**Work order**
Your task is to work out how many lines in the data include the word "loses". Reply with the number alone.
□ □ □ □ □ □ □
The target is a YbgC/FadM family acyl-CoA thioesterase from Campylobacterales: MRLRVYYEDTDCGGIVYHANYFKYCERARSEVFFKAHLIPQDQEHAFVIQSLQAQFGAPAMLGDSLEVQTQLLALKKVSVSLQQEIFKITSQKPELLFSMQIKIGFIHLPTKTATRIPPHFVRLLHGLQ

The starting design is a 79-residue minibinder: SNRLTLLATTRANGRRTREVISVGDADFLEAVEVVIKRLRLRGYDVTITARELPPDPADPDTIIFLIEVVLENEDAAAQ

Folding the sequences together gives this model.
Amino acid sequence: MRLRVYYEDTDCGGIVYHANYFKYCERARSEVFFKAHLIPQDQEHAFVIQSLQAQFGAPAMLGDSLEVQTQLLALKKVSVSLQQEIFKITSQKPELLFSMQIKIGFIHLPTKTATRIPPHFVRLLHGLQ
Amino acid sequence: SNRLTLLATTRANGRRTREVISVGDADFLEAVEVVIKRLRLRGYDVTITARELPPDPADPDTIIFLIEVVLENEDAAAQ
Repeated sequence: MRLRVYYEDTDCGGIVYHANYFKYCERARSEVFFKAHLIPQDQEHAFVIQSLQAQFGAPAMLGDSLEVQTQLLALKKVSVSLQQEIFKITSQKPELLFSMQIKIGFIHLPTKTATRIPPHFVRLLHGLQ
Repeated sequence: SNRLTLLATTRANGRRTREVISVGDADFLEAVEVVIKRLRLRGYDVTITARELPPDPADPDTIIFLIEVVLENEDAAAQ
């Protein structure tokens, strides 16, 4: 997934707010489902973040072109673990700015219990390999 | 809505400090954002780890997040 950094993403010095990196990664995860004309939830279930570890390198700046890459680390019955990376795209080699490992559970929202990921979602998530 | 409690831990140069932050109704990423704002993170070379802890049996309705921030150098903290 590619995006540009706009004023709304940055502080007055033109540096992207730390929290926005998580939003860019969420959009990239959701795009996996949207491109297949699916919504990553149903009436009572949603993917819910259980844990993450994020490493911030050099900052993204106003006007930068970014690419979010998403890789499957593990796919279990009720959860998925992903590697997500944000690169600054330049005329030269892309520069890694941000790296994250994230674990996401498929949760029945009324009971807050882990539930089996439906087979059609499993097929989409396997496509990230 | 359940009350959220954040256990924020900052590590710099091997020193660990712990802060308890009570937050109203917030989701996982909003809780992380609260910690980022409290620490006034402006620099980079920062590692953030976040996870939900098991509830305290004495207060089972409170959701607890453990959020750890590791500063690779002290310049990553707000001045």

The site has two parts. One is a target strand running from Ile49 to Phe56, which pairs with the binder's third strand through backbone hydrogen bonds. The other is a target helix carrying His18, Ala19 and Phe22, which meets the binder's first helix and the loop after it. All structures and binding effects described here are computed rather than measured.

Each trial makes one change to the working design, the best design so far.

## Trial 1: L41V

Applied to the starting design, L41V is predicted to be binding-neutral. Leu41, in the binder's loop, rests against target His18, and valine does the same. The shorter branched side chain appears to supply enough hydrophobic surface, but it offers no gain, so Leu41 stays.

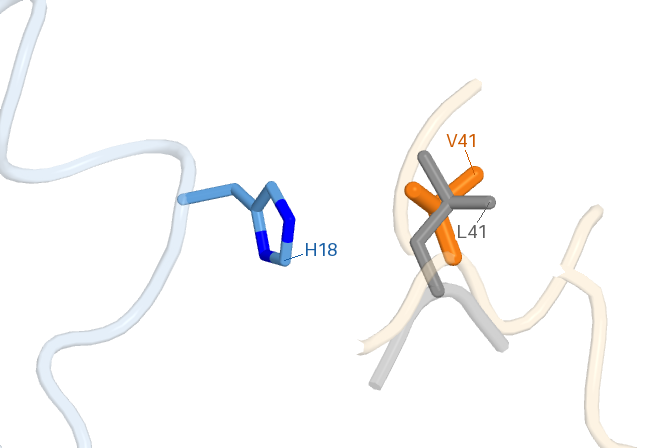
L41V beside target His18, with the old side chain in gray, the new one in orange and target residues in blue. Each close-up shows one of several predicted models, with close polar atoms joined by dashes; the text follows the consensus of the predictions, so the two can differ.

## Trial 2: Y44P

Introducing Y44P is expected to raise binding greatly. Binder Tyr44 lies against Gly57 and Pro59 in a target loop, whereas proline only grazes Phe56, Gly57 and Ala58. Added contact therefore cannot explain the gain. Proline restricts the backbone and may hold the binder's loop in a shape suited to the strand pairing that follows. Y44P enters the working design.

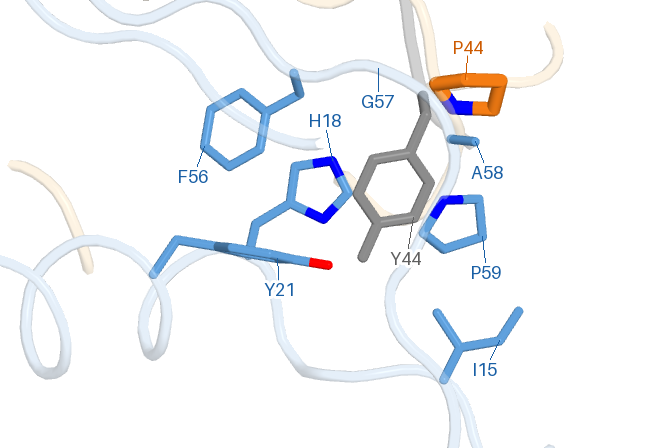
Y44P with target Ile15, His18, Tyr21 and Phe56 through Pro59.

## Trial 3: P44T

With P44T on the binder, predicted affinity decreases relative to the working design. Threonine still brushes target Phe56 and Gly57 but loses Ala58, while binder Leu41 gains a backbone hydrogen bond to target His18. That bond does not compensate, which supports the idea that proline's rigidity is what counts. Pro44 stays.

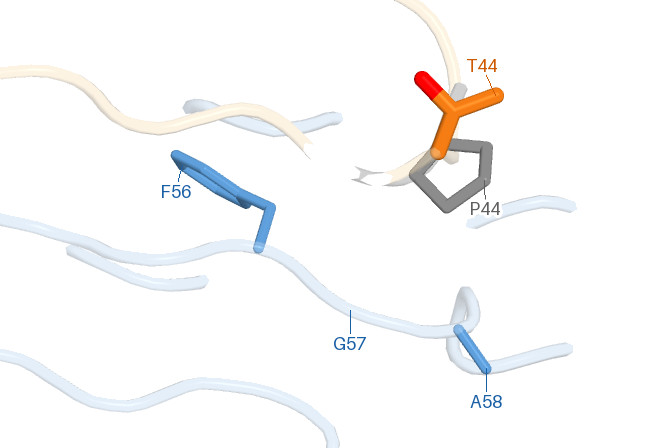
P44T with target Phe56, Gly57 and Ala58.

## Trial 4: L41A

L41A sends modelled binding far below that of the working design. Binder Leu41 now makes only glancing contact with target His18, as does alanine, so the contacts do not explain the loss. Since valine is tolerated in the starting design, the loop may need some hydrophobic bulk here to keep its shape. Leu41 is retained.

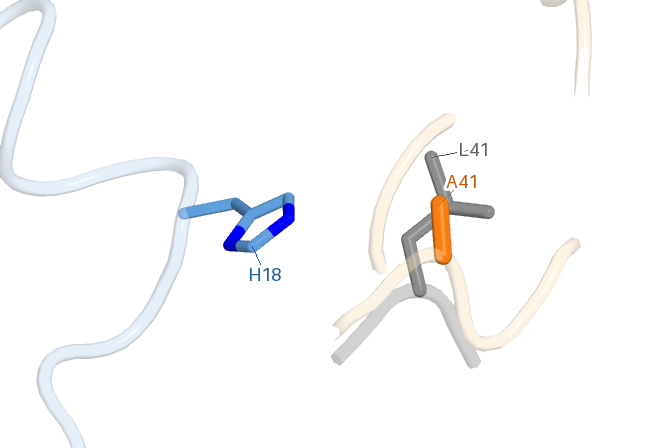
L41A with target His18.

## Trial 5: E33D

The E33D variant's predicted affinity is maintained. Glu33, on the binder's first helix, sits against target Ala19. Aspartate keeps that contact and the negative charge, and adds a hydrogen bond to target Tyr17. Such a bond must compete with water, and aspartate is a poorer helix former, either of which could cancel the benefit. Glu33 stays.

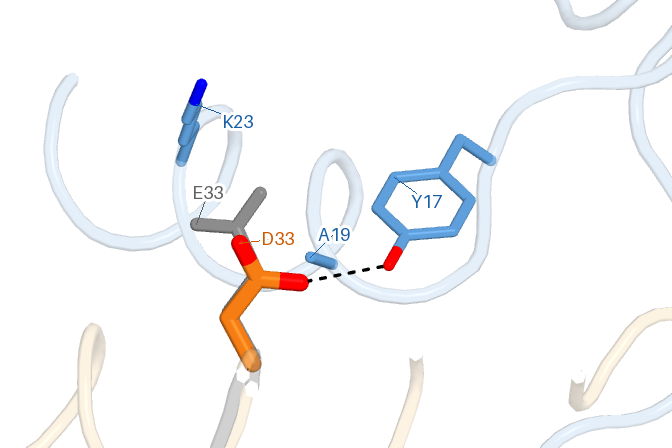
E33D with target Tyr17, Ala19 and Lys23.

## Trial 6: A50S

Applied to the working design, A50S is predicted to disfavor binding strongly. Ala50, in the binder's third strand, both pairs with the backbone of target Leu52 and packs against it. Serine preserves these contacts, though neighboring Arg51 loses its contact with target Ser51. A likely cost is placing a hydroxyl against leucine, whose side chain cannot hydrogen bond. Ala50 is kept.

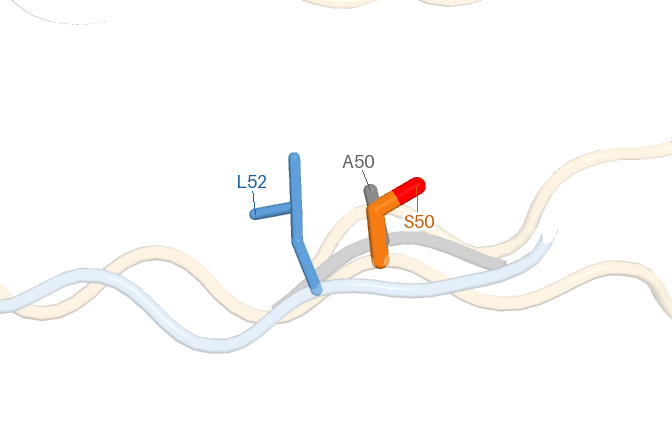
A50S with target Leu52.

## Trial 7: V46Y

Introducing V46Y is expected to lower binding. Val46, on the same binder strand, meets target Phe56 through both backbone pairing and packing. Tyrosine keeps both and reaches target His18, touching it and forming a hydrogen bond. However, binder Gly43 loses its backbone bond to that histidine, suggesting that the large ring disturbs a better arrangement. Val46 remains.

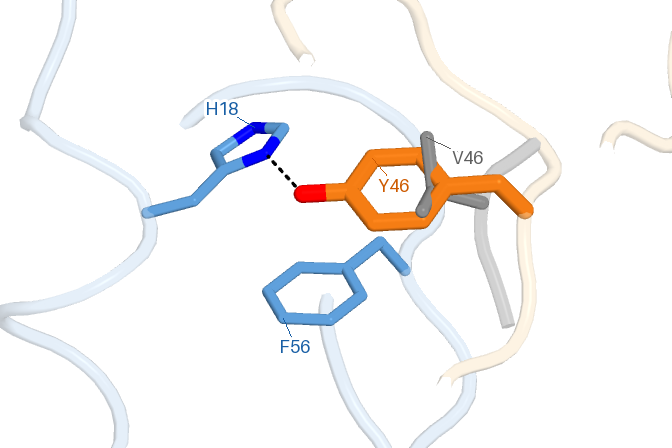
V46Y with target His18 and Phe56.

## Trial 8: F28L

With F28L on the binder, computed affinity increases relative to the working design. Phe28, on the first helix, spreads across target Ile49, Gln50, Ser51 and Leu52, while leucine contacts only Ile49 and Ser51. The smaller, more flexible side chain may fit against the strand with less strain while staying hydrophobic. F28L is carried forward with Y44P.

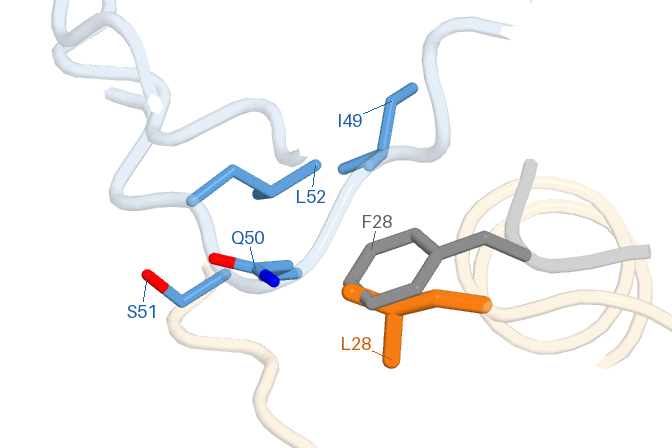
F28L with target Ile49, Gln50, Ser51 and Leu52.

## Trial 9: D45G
□ □ □ □ □ □ □
**Answer to this task**
3